═════ EXTRACTED MATERIAL ═════
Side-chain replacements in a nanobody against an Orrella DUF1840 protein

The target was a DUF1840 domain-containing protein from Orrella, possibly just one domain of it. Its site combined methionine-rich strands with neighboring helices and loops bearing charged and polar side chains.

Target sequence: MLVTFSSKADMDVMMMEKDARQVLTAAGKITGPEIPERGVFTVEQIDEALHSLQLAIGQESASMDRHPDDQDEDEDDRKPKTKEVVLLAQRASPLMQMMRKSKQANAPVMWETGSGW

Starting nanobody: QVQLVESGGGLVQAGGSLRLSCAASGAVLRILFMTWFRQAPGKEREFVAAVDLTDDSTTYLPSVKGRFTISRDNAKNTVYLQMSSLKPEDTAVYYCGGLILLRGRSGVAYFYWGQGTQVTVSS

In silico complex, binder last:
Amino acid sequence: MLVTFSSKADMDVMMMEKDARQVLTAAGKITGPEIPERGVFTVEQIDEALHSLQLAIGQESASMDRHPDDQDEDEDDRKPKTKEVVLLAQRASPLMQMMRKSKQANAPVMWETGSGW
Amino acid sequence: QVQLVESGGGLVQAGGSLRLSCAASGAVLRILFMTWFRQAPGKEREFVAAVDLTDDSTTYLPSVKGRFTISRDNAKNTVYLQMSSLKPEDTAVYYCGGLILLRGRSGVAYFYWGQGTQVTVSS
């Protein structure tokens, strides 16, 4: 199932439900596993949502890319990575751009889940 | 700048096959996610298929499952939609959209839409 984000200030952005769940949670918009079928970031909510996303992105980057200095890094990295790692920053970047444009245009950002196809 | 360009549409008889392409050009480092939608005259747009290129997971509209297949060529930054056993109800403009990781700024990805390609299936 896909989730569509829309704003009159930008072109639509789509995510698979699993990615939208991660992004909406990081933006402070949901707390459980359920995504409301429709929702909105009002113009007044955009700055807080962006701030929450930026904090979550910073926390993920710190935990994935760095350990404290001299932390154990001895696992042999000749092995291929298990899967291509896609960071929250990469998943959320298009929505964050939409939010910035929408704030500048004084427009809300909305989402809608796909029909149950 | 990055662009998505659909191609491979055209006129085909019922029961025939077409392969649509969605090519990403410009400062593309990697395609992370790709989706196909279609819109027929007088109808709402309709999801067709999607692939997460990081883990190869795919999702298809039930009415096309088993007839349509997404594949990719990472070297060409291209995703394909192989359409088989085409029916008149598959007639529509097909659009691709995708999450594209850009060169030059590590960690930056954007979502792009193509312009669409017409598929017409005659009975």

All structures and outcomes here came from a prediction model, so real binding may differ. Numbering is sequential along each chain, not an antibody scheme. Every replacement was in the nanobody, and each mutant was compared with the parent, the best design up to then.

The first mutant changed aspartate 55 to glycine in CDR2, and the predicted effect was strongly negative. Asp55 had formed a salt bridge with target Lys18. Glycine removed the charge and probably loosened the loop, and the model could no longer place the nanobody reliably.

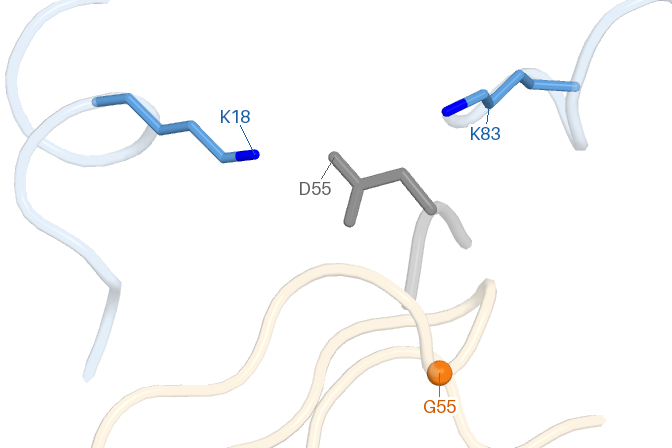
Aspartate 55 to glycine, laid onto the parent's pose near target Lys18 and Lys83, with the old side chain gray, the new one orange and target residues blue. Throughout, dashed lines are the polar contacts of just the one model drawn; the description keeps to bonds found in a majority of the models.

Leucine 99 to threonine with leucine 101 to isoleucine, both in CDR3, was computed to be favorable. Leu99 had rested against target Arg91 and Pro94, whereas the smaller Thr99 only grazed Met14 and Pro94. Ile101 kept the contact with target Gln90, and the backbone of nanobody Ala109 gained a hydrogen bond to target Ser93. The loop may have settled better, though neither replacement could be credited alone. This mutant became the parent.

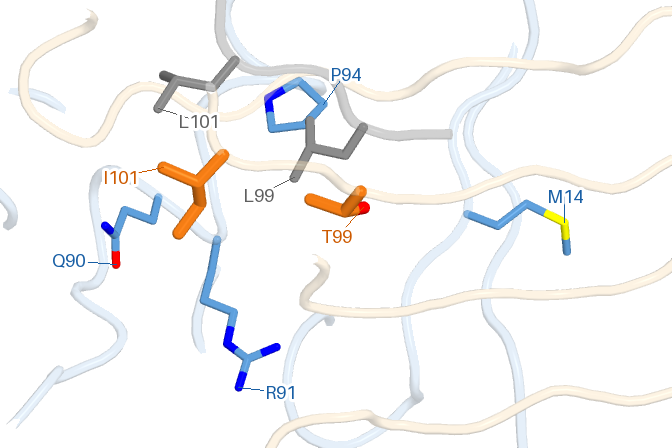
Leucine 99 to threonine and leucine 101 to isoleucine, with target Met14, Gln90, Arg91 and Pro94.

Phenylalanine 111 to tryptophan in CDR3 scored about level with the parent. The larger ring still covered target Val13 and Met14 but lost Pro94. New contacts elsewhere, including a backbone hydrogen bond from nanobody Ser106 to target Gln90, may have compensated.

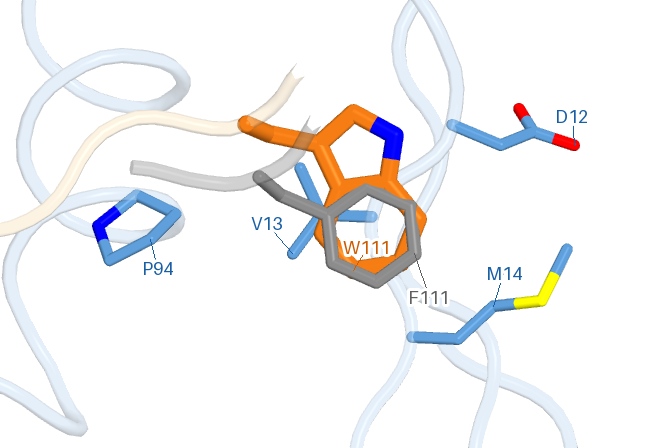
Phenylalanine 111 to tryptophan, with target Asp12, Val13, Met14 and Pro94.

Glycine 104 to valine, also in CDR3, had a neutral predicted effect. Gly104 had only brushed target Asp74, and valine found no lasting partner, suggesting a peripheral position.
═════
Make an exact copy of every entry above, minus the images.

Side-chain replacements in a nanobody against an Orrella DUF1840 protein

The target was a DUF1840 domain-containing protein from Orrella, possibly just one domain of it. Its site combined methionine-rich strands with neighboring helices and loops bearing charged and polar side chains.

Target sequence: MLVTFSSKADMDVMMMEKDARQVLTAAGKITGPEIPERGVFTVEQIDEALHSLQLAIGQESASMDRHPDDQDEDEDDRKPKTKEVVLLAQRASPLMQMMRKSKQANAPVMWETGSGW

Starting nanobody: QVQLVESGGGLVQAGGSLRLSCAASGAVLRILFMTWFRQAPGKEREFVAAVDLTDDSTTYLPSVKGRFTISRDNAKNTVYLQMSSLKPEDTAVYYCGGLILLRGRSGVAYFYWGQGTQVTVSS

In silico complex, binder last:
Amino acid sequence: MLVTFSSKADMDVMMMEKDARQVLTAAGKITGPEIPERGVFTVEQIDEALHSLQLAIGQESASMDRHPDDQDEDEDDRKPKTKEVVLLAQRASPLMQMMRKSKQANAPVMWETGSGW
Amino acid sequence: QVQLVESGGGLVQAGGSLRLSCAASGAVLRILFMTWFRQAPGKEREFVAAVDLTDDSTTYLPSVKGRFTISRDNAKNTVYLQMSSLKPEDTAVYYCGGLILLRGRSGVAYFYWGQGTQVTVSS
């Protein structure tokens, strides 16, 4: 199932439900596993949502890319990575751009889940 | 700048096959996610298929499952939609959209839409 984000200030952005769940949670918009079928970031909510996303992105980057200095890094990295790692920053970047444009245009950002196809 | 360009549409008889392409050009480092939608005259747009290129997971509209297949060529930054056993109800403009990781700024990805390609299936 896909989730569509829309704003009159930008072109639509789509995510698979699993990615939208991660992004909406990081933006402070949901707390459980359920995504409301429709929702909105009002113009007044955009700055807080962006701030929450930026904090979550910073926390993920710190935990994935760095350990404290001299932390154990001895696992042999000749092995291929298990899967291509896609960071929250990469998943959320298009929505964050939409939010910035929408704030500048004084427009809300909305989402809608796909029909149950 | 990055662009998505659909191609491979055209006129085909019922029961025939077409392969649509969605090519990403410009400062593309990697395609992370790709989706196909279609819109027929007088109808709402309709999801067709999607692939997460990081883990190869795919999702298809039930009415096309088993007839349509997404594949990719990472070297060409291209995703394909192989359409088989085409029916008149598959007639529509097909659009691709995708999450594209850009060169030059590590960690930056954007979502792009193509312009669409017409598929017409005659009975």

All structures and outcomes here came from a prediction model, so real binding may differ. Numbering is sequential along each chain, not an antibody scheme. Every replacement was in the nanobody, and each mutant was compared with the parent, the best design up to then.

The first mutant changed aspartate 55 to glycine in CDR2, and the predicted effect was strongly negative. Asp55 had formed a salt bridge with target Lys18. Glycine removed the charge and probably loosened the loop, and the model could no longer place the nanobody reliably.

Aspartate 55 to glycine, laid onto the parent's pose near target Lys18 and Lys83, with the old side chain gray, the new one orange and target residues blue. Throughout, dashed lines are the polar contacts of just the one model drawn; the description keeps to bonds found in a majority of the models.

Leucine 99 to threonine with leucine 101 to isoleucine, both in CDR3, was computed to be favorable. Leu99 had rested against target Arg91 and Pro94, whereas the smaller Thr99 only grazed Met14 and Pro94. Ile101 kept the contact with target Gln90, and the backbone of nanobody Ala109 gained a hydrogen bond to target Ser93. The loop may have settled better, though neither replacement could be credited alone. This mutant became the parent.

Leucine 99 to threonine and leucine 101 to isoleucine, with target Met14, Gln90, Arg91 and Pro94.

Phenylalanine 111 to tryptophan in CDR3 scored about level with the parent. The larger ring still covered target Val13 and Met14 but lost Pro94. New contacts elsewhere, including a backbone hydrogen bond from nanobody Ser106 to target Gln90, may have compensated.

Phenylalanine 111 to tryptophan, with target Asp12, Val13, Met14 and Pro94.

Glycine 104 to valine, also in CDR3, had a neutral predicted effect. Gly104 had only brushed target Asp74, and valine found no lasting partner, suggesting a peripheral position.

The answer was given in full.